To vent frustration for this situation by easy condemnation of some young enlisted marines is a bit like pissing on corpses.”

Corporate charity
The Overseas Development Institute’s Jonathan Glennie asks if “big company charity” is really better for the poor than “transforming core business practices” would be.
“In Western Union’s case, the big issue is transaction charges. There is a strong case that simply giving money to the poor (especially women) is the best way to help them out of poverty. So, without doubting the good work being done by Western Union, is spending through a foundation more effective than simply reducing the transaction charge and letting poor people purchase the things they know they need, such as better food, drugs or schooling?

Fundamentally, we should be wary of applauding corporates for charitable giving which, generally speaking, is concerned as much with PR as development outcomes, and is essentially funded by the taxpayer or consumer anyway.”

Demanding justice
Oxfam’s Farah Karimi argues “changing the division of power” in the world is necessary to ensure everyone has access to land, food, water and other essential but increasingly scarce resources.
“There is a third challenge, besides increased scarcity and shrinking political space: the current governance gap. The old governance system dominated by Western industrialized countries is in decay, while a new system that reflects the new global power relations isn’t yet functioning. Of course the G20 has emerged– but key issues such as poverty, justice and sustainable development don’t really feature on the G20’s agenda. The power and impact of globally operating companies is growing, enhancing the need for global governance. But the G20 doesn’t at all succeed in addressing vital global challenges or guaranteeing global goods.”
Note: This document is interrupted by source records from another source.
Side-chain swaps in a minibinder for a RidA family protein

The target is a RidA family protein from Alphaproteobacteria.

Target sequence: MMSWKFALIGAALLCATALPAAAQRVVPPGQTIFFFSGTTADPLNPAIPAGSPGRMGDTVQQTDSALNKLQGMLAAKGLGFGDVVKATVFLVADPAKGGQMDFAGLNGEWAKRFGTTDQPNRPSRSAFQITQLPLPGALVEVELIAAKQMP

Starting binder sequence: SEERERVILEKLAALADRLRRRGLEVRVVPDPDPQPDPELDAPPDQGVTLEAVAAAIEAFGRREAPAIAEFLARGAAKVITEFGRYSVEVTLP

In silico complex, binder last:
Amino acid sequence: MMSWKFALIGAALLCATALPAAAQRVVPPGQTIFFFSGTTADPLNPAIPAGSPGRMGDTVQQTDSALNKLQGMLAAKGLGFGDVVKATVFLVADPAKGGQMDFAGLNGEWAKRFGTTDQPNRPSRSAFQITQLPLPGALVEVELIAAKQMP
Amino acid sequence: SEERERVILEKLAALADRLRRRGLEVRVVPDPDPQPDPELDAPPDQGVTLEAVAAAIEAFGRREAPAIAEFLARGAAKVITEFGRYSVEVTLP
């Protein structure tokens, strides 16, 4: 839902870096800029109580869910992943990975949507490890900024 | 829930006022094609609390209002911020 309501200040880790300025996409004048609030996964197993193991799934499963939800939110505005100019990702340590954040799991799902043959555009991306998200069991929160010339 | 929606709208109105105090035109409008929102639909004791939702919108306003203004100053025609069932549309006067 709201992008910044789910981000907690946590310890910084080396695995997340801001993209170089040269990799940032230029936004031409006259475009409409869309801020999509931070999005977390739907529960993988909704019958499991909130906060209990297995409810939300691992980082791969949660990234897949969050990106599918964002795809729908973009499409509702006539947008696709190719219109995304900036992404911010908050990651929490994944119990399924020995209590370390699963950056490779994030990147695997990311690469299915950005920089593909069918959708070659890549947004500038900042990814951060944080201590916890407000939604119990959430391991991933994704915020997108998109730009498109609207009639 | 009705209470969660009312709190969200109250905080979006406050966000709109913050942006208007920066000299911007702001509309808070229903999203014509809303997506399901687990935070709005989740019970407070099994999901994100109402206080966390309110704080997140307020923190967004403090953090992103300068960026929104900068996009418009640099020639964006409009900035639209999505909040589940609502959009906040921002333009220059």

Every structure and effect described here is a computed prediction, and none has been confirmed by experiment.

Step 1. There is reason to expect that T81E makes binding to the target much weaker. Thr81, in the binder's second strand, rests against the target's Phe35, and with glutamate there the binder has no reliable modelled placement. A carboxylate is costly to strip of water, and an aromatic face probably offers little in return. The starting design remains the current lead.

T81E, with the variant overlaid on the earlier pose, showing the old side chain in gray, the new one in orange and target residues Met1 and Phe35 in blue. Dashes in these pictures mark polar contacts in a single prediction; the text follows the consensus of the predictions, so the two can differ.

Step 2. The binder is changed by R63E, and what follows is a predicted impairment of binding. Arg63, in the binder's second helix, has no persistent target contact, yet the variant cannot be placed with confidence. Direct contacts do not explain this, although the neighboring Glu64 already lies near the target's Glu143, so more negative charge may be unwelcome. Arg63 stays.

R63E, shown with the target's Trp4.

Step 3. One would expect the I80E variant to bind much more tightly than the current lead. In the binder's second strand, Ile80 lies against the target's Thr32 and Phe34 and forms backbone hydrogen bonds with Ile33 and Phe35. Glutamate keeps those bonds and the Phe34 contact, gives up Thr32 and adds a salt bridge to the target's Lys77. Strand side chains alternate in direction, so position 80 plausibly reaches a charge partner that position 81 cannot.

That which shall not be named
Intellectual Property Watch reports on a speech by World Health Organization head Margaret Chan, in which she praised the global body for its “consistent ability” to forge agreements on fair IP rules, though as the article goes on to say, the issue of counterfeit medicines has been particularly problematic.
“Chan did not directly mention the issue of counterfeit and substandard medical products by name, perhaps because of the difficulty in finding acceptable words by which to refer to it. The issue of “substandard/spurious/falsely-labelled/falsified/counterfeit medical products” – as it has been dubbed by member states in an effort to appease all sides – has been controversial at WHO in recent years. But members managed to agree in October on a new mechanism for addressing the issue.”